▶ [THE DATA]
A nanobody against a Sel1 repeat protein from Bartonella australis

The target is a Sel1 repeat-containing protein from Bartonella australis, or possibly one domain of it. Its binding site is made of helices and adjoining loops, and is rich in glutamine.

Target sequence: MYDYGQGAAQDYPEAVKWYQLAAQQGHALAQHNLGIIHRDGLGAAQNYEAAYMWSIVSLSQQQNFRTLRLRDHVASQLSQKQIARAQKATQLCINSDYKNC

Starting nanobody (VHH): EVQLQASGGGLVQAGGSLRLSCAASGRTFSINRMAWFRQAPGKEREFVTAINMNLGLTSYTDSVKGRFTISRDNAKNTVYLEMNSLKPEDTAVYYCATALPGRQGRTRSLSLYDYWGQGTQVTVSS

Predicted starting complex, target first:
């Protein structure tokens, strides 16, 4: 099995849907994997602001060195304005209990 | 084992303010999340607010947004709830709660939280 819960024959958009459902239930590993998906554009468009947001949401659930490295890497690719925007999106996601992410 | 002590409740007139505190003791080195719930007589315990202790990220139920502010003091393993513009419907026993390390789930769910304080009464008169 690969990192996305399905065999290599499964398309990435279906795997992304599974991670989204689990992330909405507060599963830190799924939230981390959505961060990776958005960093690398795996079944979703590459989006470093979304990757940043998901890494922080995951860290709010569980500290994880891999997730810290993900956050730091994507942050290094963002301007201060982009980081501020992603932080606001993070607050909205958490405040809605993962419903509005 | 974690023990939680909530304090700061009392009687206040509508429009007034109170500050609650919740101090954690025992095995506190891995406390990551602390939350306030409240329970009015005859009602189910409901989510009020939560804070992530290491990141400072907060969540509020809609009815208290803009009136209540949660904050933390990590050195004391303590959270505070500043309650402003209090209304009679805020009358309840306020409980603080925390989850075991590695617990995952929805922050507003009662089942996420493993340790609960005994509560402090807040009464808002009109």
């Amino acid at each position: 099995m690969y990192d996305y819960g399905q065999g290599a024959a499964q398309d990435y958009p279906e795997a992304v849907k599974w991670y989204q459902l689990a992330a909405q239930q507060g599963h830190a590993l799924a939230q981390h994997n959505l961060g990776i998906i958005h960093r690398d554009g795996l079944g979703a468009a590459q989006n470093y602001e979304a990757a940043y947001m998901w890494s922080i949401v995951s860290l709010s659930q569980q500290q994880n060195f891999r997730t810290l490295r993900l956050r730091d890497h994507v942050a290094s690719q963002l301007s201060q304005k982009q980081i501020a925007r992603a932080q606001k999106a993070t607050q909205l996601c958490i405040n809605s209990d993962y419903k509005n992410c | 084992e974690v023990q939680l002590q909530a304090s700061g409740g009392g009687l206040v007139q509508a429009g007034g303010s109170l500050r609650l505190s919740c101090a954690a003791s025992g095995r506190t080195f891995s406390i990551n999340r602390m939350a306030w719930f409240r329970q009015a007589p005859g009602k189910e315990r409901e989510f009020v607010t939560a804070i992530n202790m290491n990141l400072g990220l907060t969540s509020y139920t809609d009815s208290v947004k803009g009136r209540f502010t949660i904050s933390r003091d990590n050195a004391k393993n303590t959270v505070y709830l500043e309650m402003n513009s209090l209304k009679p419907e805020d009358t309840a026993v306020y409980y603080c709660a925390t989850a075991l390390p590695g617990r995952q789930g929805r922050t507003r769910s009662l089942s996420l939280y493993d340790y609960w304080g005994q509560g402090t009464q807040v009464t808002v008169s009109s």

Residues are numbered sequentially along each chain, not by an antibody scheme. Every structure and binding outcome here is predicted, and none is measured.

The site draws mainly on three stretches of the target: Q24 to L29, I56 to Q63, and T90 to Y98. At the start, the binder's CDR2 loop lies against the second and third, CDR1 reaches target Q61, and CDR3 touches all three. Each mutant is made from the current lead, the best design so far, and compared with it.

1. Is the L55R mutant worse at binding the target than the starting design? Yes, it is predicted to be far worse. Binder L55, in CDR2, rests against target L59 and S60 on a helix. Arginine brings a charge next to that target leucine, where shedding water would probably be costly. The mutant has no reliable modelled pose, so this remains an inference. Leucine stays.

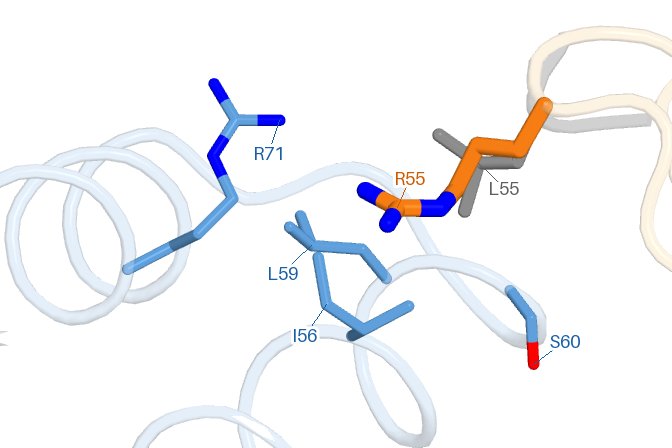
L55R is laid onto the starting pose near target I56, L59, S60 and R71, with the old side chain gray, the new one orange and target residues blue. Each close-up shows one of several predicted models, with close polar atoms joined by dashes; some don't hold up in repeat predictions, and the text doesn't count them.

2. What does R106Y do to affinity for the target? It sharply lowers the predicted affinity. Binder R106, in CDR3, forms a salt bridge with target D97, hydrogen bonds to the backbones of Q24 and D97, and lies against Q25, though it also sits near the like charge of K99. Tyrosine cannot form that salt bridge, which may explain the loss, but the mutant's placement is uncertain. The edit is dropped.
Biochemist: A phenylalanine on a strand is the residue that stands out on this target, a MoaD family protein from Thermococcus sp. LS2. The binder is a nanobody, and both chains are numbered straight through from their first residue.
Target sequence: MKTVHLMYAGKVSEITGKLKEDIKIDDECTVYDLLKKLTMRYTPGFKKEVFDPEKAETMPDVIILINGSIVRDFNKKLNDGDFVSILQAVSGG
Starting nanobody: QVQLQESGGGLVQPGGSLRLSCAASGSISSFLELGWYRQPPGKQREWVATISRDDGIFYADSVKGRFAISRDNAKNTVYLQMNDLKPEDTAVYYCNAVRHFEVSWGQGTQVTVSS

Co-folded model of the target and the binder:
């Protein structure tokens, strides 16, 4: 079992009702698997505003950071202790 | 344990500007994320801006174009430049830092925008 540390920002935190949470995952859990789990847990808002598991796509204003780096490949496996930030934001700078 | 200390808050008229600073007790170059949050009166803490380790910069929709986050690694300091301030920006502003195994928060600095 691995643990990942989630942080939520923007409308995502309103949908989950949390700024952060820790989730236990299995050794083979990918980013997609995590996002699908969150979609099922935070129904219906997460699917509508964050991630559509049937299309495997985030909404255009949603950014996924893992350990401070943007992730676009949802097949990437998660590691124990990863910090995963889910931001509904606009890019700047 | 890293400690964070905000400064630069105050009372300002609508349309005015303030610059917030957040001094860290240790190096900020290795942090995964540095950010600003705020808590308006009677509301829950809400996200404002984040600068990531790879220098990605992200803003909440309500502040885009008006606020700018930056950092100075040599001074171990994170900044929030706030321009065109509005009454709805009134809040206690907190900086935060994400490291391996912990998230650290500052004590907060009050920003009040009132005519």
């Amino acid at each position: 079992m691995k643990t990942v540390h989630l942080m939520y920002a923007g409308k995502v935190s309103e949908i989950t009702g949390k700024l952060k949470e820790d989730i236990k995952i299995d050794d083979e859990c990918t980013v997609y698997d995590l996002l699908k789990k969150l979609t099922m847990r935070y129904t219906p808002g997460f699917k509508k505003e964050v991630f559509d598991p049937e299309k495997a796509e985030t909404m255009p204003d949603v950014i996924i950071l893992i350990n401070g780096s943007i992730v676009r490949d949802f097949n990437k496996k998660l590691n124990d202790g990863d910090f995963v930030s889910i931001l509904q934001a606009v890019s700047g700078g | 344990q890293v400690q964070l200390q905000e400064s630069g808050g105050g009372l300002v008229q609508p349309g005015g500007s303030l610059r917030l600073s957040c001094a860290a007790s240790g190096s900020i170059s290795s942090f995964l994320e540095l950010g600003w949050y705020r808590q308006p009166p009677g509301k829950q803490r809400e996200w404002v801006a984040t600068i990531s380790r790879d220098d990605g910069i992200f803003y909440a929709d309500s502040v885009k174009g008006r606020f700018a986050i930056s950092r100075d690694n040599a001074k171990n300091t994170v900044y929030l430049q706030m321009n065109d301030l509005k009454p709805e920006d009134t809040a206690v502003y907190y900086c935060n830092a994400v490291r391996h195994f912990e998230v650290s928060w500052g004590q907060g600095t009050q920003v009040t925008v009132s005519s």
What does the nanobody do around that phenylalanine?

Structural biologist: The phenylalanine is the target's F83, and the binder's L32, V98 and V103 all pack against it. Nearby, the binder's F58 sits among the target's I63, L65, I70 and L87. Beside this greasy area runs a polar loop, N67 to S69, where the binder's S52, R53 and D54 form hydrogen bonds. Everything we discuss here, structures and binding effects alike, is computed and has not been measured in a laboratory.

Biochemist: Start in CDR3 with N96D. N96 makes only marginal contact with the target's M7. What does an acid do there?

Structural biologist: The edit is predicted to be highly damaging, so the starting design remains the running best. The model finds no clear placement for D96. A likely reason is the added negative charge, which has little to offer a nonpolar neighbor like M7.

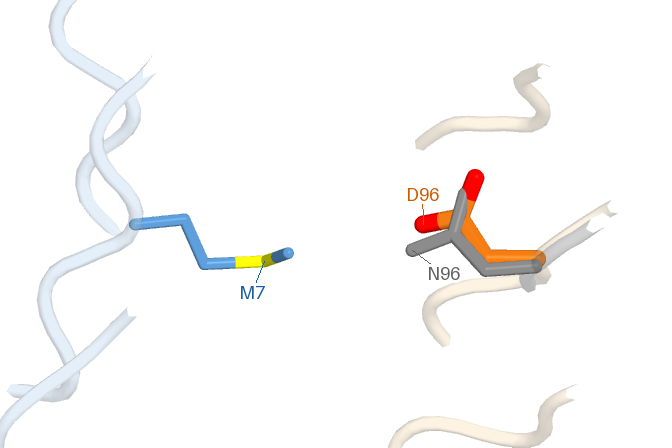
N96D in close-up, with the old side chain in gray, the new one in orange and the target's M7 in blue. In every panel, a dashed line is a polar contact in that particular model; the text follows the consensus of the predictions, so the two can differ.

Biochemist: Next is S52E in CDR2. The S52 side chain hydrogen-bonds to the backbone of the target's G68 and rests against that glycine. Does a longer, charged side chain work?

▶ [TASK STATEMENT] Give back exactly the lines above that run from the one with "Structural biologist: The phenylalanine" to the one with "N96D in close-up, with", including both, with the pictures left out.

▶ [SOLUTION FOR THIS PROBLEM]
Structural biologist: The phenylalanine is the target's F83, and the binder's L32, V98 and V103 all pack against it. Nearby, the binder's F58 sits among the target's I63, L65, I70 and L87. Beside this greasy area runs a polar loop, N67 to S69, where the binder's S52, R53 and D54 form hydrogen bonds. Everything we discuss here, structures and binding effects alike, is computed and has not been measured in a laboratory.

Biochemist: Start in CDR3 with N96D. N96 makes only marginal contact with the target's M7. What does an acid do there?

Structural biologist: The edit is predicted to be highly damaging, so the starting design remains the running best. The model finds no clear placement for D96. A likely reason is the added negative charge, which has little to offer a nonpolar neighbor like M7.

N96D in close-up, with the old side chain in gray, the new one in orange and the target's M7 in blue. In every panel, a dashed line is a polar contact in that particular model; the text follows the consensus of the predictions, so the two can differ.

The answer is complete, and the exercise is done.